[Dataset entries]

'''

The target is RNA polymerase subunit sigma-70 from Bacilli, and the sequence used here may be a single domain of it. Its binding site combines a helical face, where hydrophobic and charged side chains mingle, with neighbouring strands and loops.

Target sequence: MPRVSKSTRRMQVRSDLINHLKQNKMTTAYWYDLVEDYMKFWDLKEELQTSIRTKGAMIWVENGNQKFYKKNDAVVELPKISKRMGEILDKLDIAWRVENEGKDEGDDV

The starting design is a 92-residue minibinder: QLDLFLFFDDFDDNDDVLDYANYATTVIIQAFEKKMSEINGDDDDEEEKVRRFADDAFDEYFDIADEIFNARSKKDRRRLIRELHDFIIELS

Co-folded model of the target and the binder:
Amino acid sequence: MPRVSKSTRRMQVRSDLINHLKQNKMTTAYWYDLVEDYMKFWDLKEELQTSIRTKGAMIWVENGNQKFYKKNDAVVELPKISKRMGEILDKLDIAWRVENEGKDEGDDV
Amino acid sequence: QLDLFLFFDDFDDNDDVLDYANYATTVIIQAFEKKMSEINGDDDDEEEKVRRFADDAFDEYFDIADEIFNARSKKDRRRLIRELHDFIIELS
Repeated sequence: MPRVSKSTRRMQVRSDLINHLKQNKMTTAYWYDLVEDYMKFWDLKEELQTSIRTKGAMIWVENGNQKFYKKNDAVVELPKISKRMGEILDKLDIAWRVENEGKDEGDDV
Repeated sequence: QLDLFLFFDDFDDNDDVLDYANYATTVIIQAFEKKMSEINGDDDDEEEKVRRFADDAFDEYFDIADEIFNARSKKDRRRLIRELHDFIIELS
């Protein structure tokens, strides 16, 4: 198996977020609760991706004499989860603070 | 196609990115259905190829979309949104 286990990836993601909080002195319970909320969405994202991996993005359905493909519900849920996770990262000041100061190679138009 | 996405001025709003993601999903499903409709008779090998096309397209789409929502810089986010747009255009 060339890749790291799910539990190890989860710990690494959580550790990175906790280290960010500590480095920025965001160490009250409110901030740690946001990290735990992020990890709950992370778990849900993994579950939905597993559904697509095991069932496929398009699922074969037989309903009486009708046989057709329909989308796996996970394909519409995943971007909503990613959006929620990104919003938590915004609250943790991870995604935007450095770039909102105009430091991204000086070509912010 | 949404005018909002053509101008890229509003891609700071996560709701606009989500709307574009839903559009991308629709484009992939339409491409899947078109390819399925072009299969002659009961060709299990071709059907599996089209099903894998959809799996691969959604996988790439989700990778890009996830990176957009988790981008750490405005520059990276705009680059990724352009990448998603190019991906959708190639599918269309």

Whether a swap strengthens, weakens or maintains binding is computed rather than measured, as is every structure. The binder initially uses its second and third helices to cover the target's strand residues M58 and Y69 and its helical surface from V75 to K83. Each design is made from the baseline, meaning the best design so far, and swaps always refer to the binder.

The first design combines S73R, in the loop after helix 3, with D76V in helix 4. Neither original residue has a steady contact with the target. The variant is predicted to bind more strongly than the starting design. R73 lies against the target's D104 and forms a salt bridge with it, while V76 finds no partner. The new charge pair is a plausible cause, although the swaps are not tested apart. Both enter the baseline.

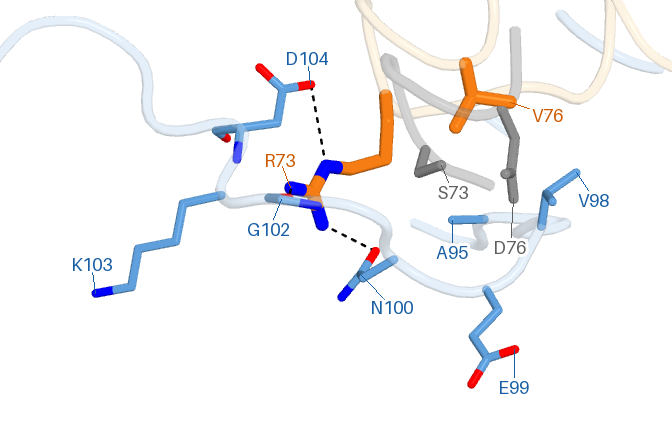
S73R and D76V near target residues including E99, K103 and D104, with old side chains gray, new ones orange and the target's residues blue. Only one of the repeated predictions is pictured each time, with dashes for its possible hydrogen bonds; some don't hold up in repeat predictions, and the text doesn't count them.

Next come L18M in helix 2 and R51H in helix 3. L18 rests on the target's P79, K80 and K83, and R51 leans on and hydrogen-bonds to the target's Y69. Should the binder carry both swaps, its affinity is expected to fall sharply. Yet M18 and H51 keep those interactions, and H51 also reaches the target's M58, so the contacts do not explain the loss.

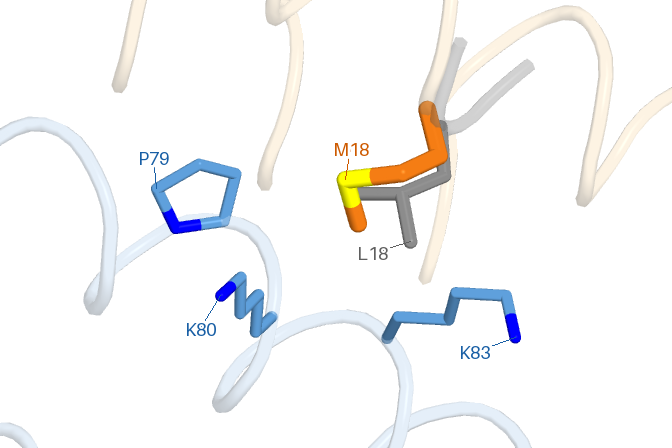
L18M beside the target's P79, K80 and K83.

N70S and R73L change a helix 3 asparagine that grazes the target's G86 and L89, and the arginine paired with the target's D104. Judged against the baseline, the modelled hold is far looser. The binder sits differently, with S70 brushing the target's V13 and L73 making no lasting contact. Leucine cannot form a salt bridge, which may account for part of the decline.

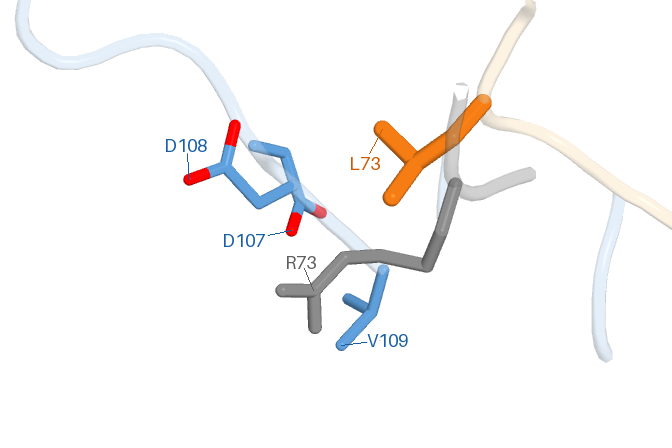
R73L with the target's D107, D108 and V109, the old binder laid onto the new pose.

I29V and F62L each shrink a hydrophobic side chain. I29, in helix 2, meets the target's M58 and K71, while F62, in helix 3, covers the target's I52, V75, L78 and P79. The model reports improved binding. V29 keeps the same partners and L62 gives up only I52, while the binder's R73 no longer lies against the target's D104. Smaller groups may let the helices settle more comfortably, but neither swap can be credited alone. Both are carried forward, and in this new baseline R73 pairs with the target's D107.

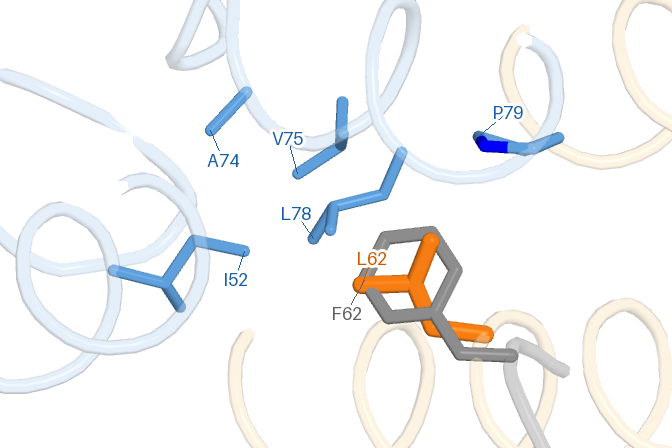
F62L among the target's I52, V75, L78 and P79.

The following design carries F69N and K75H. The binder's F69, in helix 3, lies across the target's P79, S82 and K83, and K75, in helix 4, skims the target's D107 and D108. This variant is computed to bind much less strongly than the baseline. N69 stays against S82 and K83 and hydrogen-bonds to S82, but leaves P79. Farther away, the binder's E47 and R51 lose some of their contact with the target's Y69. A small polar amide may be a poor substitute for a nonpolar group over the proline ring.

'''

PROBLEM STATEMENT ▸ In the records above, find the line that contains "I29V and F62L". Print it and every later line exactly, omitting the pictures.

RESPONSE ▸
I29V and F62L each shrink a hydrophobic side chain. I29, in helix 2, meets the target's M58 and K71, while F62, in helix 3, covers the target's I52, V75, L78 and P79. The model reports improved binding. V29 keeps the same partners and L62 gives up only I52, while the binder's R73 no longer lies against the target's D104. Smaller groups may let the helices settle more comfortably, but neither swap can be credited alone. Both are carried forward, and in this new baseline R73 pairs with the target's D107.

F62L among the target's I52, V75, L78 and P79.

The following design carries F69N and K75H. The binder's F69, in helix 3, lies across the target's P79, S82 and K83, and K75, in helix 4, skims the target's D107 and D108. This variant is computed to bind much less strongly than the baseline. N69 stays against S82 and K83 and hydrogen-bonds to S82, but leaves P79. Farther away, the binder's E47 and R51 lose some of their contact with the target's Y69. A small polar amide may be a poor substitute for a nonpolar group over the proline ring.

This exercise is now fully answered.